Little Soul Vittles: My, My, My
From In Pastures Green by FW Boreham:
The most vital word in the twenty-third Psalm is the fourth. The Lord is MY Shepherd. I know a young mother. She was teaching a tiny toddler the twenty-third Psalm.
“Now say this after me,” she said. “The Lord is my Shepherd.” “The Lord is your Shepherd, ” the baby lips replied. “No, no! Not your Shepherd, but my Shepherd!” “That’s what I said, Mum; the Lord is your Shepherd.” And the poor young mother had to give it up for that night, feeling crestfallen and disappointed.
I knew a padre – the Rev. J. A. Gault, O.B.E. – who did a wonderful work in France during the First World War. It was his custom, when men were going into the firing-line, to get them to repeat with him the opening clause of the Shepherd Psalm, ticking it off on the fingers of their left hands. The little finger represented the word The, the next finger Lord, the middle finger Is, the index finger My, and the thumb Shepherd. He called it his Five-finger Exercise. Every man was asked to mark the palm of his hand with indelible pencil to remind him of the text, and special stress was laid on the index finger – my Shepherd – the finger that spoke of the personal appropriation of the shepherdly care. After the battle of Bullecourt, one of Mr.
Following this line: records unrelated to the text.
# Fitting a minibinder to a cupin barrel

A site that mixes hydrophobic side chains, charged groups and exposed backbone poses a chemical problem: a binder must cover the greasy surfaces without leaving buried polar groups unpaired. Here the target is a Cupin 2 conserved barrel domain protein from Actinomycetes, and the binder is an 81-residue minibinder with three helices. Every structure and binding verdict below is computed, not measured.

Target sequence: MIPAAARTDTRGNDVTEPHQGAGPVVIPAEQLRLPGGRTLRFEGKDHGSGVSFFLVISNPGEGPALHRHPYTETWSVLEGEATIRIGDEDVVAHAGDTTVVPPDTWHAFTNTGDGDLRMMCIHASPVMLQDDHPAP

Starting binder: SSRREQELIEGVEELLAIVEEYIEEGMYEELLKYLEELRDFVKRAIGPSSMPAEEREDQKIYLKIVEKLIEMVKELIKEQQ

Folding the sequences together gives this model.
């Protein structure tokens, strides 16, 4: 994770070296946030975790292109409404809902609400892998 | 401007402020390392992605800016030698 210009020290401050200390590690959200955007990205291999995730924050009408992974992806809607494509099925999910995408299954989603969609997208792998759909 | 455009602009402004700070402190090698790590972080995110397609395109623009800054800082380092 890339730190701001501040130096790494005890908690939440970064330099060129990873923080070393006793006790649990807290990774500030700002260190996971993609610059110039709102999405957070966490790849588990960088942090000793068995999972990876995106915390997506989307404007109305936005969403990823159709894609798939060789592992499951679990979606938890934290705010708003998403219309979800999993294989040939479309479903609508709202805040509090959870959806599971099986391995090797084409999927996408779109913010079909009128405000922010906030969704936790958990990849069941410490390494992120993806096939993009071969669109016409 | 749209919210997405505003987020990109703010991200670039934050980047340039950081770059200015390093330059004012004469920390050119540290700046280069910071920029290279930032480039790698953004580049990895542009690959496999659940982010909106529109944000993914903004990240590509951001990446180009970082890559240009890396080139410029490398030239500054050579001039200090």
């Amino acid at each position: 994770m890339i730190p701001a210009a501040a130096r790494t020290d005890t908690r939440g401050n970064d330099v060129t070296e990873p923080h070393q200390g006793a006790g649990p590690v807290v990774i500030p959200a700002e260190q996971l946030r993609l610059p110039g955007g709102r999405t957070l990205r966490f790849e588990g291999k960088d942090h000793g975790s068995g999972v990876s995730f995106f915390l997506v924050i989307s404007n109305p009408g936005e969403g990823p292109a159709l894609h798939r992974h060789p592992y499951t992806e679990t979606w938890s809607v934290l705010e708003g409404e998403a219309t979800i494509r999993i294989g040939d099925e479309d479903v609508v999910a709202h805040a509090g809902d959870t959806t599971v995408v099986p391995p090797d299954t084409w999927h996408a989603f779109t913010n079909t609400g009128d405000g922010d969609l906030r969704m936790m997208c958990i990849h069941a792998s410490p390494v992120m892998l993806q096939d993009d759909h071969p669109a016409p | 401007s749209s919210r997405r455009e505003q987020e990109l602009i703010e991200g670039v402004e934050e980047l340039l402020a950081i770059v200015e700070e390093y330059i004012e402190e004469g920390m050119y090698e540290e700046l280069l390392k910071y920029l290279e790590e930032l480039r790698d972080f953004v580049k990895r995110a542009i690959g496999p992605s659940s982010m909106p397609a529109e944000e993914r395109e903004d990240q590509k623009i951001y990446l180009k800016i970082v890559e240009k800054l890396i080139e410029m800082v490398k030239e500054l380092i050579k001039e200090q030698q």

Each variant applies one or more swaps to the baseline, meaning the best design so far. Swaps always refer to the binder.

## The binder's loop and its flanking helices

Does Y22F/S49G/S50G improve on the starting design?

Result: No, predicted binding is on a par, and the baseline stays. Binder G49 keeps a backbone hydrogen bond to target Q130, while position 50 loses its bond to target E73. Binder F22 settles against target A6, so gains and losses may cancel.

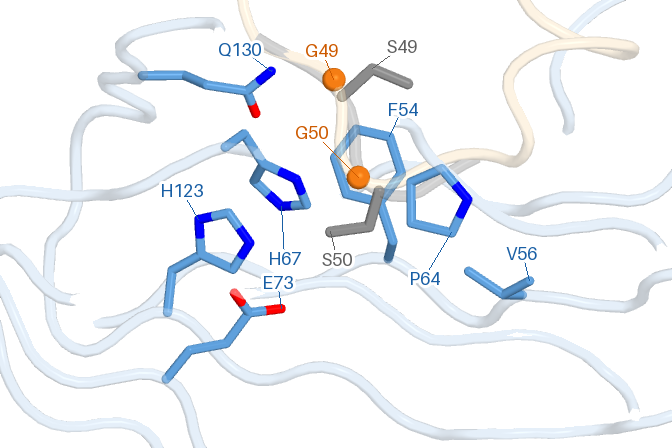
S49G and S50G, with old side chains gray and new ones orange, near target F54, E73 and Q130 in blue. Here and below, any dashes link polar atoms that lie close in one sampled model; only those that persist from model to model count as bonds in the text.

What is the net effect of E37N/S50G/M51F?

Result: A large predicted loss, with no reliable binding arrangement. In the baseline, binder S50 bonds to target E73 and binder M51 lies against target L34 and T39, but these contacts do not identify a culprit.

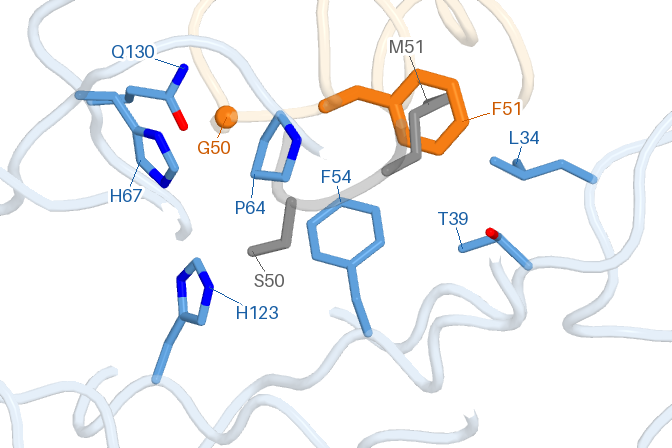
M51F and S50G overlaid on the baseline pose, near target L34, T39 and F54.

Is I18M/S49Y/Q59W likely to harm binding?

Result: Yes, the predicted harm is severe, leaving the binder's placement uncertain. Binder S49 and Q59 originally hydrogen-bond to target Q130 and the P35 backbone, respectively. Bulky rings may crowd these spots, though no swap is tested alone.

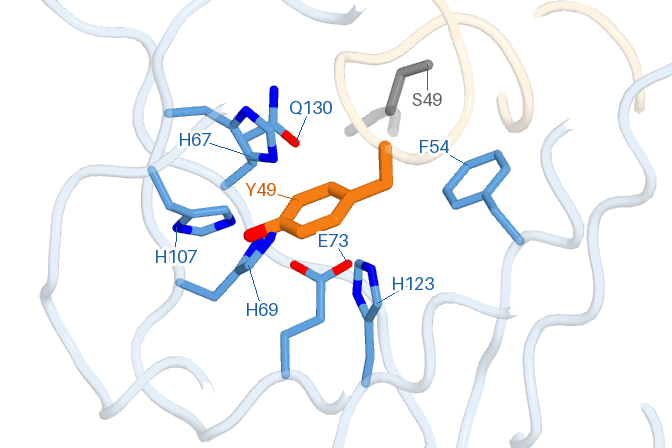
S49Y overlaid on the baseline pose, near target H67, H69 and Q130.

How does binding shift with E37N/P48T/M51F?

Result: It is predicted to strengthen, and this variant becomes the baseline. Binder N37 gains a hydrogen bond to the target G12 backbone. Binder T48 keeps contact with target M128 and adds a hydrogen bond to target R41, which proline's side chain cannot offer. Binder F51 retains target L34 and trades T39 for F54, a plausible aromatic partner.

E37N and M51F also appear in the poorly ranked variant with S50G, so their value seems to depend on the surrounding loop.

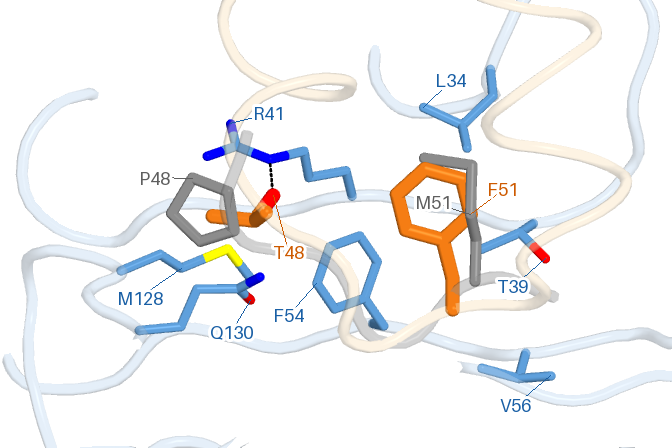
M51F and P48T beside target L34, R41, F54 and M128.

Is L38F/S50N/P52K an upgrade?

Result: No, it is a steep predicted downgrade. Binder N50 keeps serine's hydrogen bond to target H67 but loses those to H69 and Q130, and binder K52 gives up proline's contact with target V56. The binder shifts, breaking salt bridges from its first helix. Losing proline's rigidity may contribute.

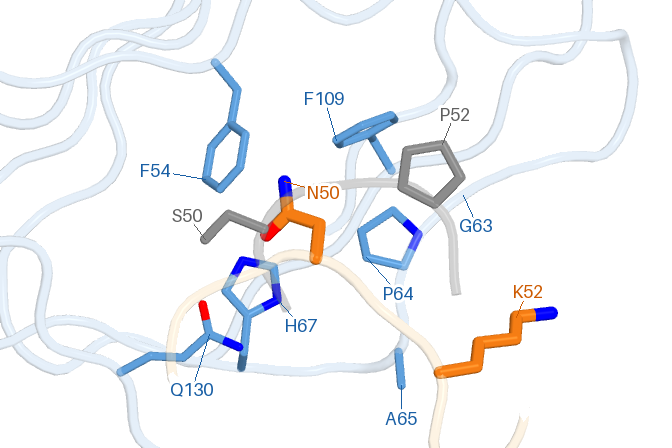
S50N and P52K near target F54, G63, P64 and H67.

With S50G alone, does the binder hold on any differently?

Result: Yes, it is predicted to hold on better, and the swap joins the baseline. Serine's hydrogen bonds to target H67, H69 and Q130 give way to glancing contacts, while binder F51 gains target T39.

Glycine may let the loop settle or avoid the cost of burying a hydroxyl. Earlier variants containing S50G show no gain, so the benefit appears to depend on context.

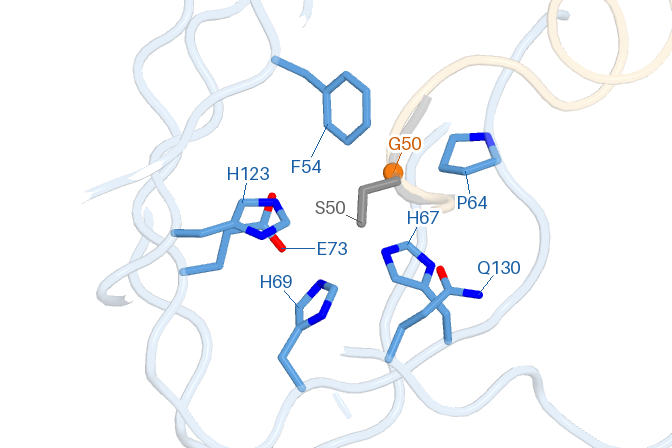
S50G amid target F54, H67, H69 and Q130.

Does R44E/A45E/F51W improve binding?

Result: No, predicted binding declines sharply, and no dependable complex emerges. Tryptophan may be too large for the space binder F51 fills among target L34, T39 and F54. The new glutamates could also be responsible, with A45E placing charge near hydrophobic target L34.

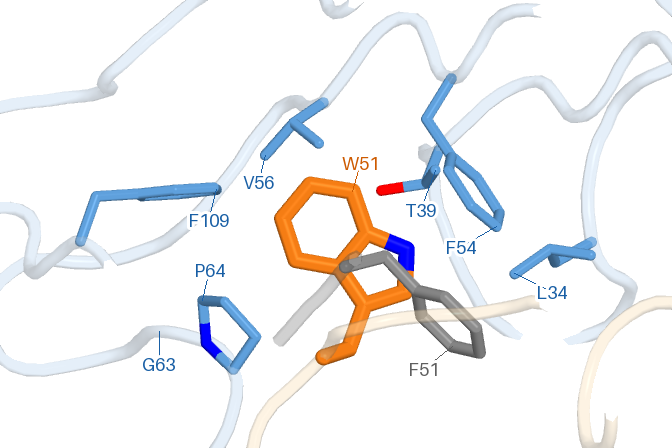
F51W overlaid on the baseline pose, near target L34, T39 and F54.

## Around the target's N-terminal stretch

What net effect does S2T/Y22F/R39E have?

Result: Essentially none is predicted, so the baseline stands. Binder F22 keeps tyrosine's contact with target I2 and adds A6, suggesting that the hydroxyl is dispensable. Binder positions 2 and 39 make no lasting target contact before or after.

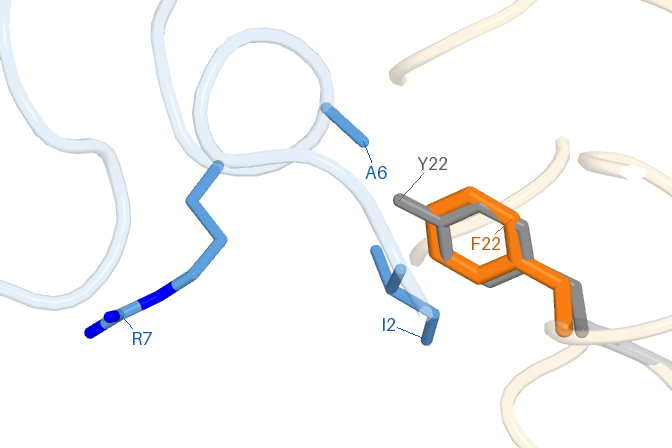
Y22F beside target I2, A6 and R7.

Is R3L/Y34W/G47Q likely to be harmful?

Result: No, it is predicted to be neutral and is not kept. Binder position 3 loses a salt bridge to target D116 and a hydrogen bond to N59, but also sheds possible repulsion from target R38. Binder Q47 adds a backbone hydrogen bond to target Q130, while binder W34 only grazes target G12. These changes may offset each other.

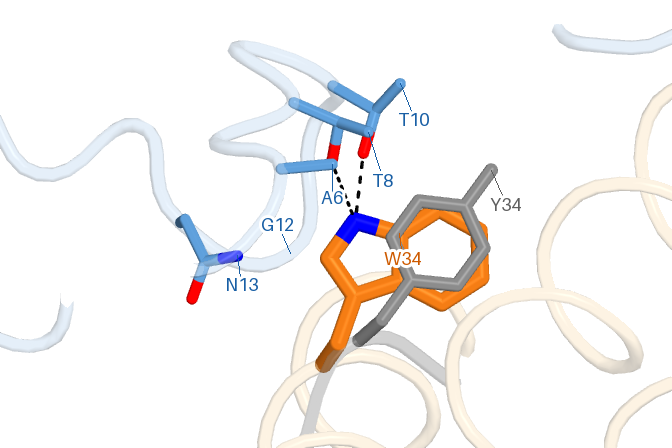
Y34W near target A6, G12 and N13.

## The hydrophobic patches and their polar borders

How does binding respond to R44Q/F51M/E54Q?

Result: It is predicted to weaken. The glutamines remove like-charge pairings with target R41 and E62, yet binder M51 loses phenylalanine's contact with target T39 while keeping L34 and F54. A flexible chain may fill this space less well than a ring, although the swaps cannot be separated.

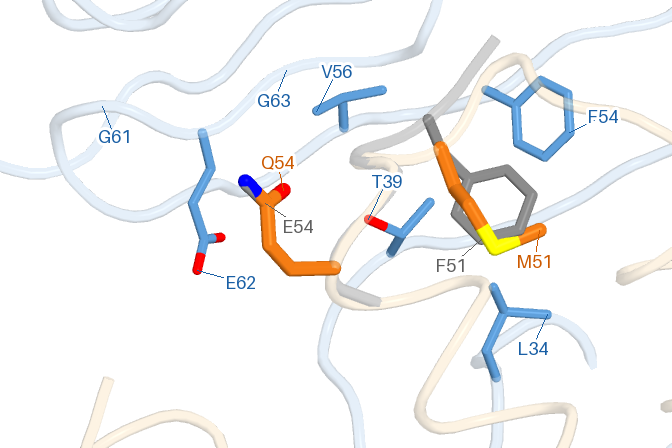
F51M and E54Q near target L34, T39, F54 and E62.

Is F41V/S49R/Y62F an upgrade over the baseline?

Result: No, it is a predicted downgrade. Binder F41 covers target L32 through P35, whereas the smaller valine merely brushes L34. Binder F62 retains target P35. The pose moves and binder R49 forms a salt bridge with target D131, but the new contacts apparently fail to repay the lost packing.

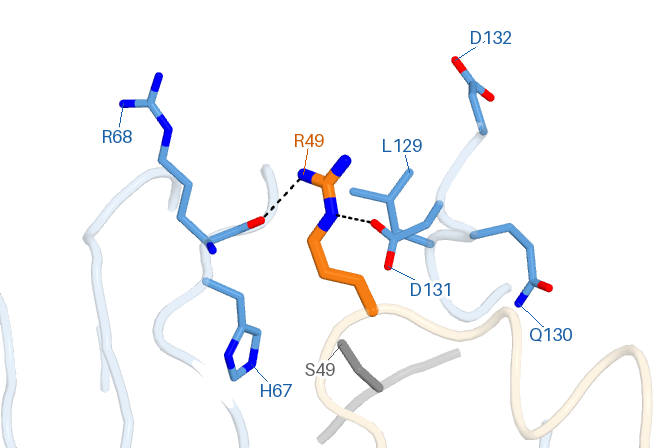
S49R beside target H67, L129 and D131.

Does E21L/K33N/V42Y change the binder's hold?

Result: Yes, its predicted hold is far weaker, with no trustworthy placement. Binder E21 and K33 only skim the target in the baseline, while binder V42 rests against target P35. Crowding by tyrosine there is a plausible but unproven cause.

Gault’s young fellows was found, quite dead, grasping firmly with his right hand the index finger of his left.
“Don’t say your, say my! pleaded the puzzled mother. But the tiny tot did not understand.
But Mr. Gault’s young soldier understood. And, with an innumerable host of saints and heros and martyrs, he rejoiced that he had a place peculiarly his own in the heart of the Good Shepherd, and clung to that sweet faith in perfect serenity to the last. And so may you.